#### [ABOUT THIS EXERCISE]
Only the lines that hold the word "lead" are wanted from this listing.

#### [SUPPLIED MATERIAL]
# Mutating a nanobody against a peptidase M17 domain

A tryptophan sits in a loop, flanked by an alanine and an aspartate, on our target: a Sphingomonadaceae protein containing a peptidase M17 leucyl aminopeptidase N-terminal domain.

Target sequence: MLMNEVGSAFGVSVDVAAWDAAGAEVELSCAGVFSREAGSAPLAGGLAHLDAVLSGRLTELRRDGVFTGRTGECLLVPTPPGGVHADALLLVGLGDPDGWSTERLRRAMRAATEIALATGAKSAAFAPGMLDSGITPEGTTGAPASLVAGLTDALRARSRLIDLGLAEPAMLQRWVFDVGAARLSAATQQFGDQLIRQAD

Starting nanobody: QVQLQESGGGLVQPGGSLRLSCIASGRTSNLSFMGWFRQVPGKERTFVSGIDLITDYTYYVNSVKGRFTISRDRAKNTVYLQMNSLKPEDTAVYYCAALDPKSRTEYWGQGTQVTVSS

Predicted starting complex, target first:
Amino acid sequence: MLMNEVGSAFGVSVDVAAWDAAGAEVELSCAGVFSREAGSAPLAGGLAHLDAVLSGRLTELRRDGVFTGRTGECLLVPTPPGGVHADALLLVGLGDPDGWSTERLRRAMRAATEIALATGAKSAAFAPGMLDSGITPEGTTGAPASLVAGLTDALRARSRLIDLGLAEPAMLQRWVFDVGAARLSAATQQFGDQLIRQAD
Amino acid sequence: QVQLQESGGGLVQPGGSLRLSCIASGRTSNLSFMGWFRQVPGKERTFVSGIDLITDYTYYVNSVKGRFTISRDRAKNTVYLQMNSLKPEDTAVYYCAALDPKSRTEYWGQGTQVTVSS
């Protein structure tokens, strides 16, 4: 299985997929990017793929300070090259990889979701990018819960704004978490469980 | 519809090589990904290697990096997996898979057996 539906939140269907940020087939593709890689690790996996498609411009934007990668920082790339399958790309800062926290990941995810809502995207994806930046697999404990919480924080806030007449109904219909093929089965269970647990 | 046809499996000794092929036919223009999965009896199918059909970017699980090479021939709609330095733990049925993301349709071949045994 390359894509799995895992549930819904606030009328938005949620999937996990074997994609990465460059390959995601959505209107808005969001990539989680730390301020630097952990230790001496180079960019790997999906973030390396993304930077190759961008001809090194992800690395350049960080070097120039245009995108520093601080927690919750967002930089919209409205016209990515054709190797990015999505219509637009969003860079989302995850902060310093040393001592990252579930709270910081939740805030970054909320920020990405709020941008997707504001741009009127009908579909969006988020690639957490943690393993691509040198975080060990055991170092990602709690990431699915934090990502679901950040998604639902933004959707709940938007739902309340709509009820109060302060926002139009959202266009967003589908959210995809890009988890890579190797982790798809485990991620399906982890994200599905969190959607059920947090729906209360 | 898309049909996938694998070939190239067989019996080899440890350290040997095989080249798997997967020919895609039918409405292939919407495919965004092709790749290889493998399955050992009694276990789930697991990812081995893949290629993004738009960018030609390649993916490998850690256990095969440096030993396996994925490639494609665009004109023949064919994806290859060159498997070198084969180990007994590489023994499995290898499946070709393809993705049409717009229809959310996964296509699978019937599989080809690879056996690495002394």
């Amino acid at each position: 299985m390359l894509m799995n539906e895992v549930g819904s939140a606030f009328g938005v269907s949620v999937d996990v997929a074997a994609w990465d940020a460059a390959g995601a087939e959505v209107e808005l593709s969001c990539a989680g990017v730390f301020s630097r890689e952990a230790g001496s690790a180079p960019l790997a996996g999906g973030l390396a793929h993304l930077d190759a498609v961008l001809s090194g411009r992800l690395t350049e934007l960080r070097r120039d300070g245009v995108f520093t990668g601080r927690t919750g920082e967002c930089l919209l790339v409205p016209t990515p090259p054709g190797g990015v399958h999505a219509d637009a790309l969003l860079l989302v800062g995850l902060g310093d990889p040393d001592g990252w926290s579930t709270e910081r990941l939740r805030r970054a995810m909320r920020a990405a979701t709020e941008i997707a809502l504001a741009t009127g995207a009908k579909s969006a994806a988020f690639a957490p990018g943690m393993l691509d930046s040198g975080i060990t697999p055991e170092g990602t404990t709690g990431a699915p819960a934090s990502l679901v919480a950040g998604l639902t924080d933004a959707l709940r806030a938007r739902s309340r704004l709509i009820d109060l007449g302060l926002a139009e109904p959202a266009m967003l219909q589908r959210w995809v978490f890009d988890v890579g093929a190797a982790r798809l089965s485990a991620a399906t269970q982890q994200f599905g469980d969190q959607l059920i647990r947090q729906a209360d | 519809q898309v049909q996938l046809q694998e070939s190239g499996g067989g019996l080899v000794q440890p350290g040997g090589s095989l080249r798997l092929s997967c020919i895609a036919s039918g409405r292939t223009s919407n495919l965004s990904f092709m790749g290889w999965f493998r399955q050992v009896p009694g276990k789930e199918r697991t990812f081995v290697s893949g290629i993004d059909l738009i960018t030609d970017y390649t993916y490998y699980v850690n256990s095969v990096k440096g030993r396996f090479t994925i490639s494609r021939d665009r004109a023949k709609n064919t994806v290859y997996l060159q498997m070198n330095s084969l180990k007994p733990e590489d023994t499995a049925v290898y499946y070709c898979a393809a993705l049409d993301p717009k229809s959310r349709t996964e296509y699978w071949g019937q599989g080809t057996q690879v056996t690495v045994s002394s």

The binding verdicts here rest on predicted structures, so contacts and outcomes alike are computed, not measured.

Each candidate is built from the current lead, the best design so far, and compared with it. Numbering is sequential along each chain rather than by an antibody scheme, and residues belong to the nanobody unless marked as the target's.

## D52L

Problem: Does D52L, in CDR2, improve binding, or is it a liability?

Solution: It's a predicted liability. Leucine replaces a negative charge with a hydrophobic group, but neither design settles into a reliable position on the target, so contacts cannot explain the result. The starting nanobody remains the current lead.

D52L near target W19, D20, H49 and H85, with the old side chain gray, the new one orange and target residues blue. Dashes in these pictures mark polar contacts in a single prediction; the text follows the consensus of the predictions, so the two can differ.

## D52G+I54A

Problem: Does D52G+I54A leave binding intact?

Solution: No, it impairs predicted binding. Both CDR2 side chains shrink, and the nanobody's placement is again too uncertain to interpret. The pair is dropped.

#### [RESULT OF THIS EXERCISE]
Each candidate is built from the current lead, the best design so far, and compared with it. Numbering is sequential along each chain rather than by an antibody scheme, and residues belong to the nanobody unless marked as the target's.
Solution: It's a predicted liability. Leucine replaces a negative charge with a hydrophobic group, but neither design settles into a reliable position on the target, so contacts cannot explain the result. The starting nanobody remains the current lead.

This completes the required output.